The case concerns a 42-year-old male patient with no pathological history of interest. He was admitted to the Rheumatology ward for the study of dorsolumbar pain and bilateral pelvic girdle pain of more than one year of evolution that had been worsening in recent months, added to rib pain with progressive limitation in his usual activities. Laboratory tests on admission revealed a high alkaline phosphatase value (228 U/l [normal 38−126 U/l]), decreased phosphate (1.6 mg/dl [normal 2.5–4.5 mg/dl]) and a low value of 25-hydroxy-vitamin D (14.1 ng/ml [normal 20−100 ng/ml]). The remainder of the laboratory parameters were normal, including acute phase reactants and serum electrophoresis. In view of the polytopic bone pain, a bone scintigraphy with HDP-Tc99m of the whole body was requested (Fig. 1A), which showed the presence of multiple fracture foci in the costal arches, bony pelvis and left proximal femur. Magnetic resonance imaging of the spine and pelvis was also performed, identifying traces of fracture in both sacral wings, left iliopubic branch and at the pertrochanteric level of the left femur, as well as a slight wedge of T5, at the same time as identifying a lesion of kidney-like morphology of 32 × 22 mm in the right adductor region, with an increased signal in T2 and a hypointense centre. With these findings, hypophosphatemic osteomalacia was suspected and treatment with oral phosphate and cholecalciferol supplements was initiated. The study was completed with the measurement of FGF-23, which was elevated (348.2 IU/ml [normal < 180 IU/ml]), as well as an octreotide SPECT-CT scan that showed the presence of a mass in the deep right femoroinguinal region with moderate overexpression of somatostatin receptors (Fig. 1B). Given the presumptive diagnosis of oncogenic osteomalacia, the inguinal mass was surgically removed for characterisation. The pathological study confirmed the presence of a phosphaturic mesenchymal tumour (Fig. 1C). After surgery, serum phosphate and FGF-23 levels normalised, and within a few weeks the patient was asymptomatic.

Fig. 1.

A) Bone scan with multiple fractures: rib, bony pelvis and left proximal femur. B) SPECT-CT scan with octreotide-Tc99m showing right inguinal mesenchymal tumour with somatostatin receptor type 2. C) Histological section of the mesenchymal tumour (haematoxylin-eosin stain) with multinucleated osteoclast-like giant cells and haemosiderin deposits (haemosiderophages).

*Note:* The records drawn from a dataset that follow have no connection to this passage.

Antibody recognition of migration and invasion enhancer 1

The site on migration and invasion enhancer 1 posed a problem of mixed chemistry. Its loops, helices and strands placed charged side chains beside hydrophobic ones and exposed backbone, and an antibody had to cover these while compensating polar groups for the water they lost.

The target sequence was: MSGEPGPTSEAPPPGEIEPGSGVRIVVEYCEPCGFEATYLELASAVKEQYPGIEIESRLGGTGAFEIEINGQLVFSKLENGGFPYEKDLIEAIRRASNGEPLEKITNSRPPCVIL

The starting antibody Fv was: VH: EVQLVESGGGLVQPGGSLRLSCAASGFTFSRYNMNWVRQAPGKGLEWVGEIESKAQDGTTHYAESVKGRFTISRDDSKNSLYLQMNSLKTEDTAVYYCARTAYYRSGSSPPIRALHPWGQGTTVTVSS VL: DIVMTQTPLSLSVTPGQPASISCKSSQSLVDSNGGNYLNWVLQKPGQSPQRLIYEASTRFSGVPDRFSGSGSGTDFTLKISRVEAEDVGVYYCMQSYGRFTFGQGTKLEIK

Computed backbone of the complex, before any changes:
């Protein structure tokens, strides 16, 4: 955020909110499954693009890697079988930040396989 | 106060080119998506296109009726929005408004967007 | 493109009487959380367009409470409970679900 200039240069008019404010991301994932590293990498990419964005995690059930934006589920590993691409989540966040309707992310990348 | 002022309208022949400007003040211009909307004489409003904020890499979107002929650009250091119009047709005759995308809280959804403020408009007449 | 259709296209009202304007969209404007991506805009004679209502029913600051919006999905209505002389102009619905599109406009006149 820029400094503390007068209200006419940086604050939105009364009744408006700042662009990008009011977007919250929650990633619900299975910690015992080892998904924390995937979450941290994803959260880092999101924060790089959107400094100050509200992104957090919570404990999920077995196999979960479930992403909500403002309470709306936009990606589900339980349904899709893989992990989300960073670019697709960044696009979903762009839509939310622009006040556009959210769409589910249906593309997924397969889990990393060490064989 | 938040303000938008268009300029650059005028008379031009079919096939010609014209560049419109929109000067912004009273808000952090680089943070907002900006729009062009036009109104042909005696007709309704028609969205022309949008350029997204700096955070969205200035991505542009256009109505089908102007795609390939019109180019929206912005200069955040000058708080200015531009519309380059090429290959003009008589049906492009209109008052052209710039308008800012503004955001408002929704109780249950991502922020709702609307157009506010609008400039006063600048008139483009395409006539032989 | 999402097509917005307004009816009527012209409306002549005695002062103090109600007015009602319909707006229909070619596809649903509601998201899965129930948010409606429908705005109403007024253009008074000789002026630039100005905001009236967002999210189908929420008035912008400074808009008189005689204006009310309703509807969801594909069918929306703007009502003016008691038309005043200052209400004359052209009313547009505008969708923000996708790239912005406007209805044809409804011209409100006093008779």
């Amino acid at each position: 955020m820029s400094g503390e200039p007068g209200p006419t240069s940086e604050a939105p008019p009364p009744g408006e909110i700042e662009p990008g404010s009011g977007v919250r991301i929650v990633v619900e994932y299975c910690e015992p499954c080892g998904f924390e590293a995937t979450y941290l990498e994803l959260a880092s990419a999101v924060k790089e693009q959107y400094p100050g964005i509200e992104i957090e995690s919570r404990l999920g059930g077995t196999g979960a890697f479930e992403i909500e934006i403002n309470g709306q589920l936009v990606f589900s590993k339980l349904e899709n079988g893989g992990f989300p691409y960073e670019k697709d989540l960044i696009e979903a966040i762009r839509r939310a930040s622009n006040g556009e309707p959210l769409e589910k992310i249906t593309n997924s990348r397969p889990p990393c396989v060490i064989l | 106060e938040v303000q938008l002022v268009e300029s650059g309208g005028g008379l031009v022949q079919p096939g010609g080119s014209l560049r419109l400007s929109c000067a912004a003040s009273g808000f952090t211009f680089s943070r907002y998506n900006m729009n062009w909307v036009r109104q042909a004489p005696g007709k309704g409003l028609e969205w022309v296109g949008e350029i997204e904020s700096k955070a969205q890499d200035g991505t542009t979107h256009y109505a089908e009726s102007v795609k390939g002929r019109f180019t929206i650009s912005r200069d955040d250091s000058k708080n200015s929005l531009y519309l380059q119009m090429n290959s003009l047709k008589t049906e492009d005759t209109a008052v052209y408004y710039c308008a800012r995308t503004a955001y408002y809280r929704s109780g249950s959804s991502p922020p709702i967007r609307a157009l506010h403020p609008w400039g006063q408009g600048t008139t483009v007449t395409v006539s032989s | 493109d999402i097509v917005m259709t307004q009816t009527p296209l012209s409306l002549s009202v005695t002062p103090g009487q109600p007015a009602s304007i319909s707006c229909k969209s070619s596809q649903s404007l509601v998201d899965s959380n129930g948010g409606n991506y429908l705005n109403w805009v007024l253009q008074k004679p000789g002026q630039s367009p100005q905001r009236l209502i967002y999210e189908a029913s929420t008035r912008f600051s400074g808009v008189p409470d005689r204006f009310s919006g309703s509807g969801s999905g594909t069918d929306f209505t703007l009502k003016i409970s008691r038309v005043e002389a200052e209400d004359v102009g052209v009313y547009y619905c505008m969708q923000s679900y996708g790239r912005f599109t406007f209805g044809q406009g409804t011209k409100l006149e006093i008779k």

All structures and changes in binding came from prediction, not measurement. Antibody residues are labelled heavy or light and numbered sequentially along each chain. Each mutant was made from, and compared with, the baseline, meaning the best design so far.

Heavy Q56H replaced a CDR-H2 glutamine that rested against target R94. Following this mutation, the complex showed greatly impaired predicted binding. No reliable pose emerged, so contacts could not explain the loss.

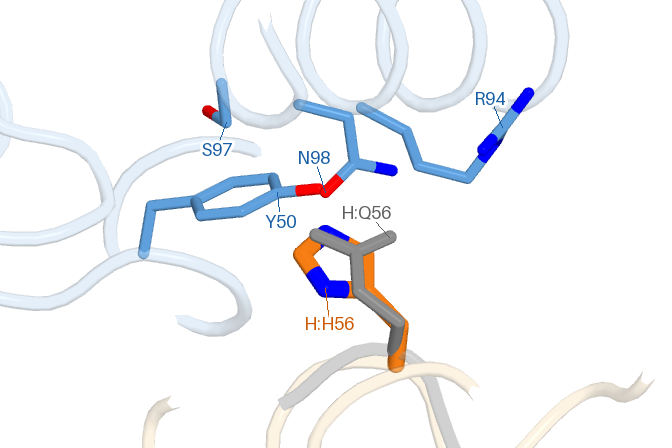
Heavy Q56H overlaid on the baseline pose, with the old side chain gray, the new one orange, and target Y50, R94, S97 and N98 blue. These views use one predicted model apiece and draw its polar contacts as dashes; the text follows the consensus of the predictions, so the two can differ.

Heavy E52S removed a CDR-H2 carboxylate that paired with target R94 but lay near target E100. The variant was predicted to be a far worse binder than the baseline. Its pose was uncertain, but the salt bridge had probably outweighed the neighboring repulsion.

Hypophosphatemic osteomalacia secondary to a phosphaturic mesenchymal tumour is a rare pathology and is often underdiagnosed due to its insidious presentation and the difficulty in locating the causative tumour.1 In the case presented, we were able to observe clinical and biochemical resolution after total surgical resection. In the cases described, this entity is usually characterised by persistent hypophosphatemia, multiple bone fractures with associated pain, and proximal muscle weakness.3 The location of the tumour is crucial, since in most cases, when complete removal can be performed, the condition subsides entirely. The use of octreotide SPECT-CT has been shown to be a very useful localising technique for this type of tumour.4,5

This case aims to illustrate the diagnostic challenges of this entity and to emphasize the importance of always including FGF-23-producing mesenchymal tumours in the differential diagnosis of hypophosphatemia.6

The authors obtained the express agreement of the patient to publicly disseminate the clinical data and the results of additional tests provided.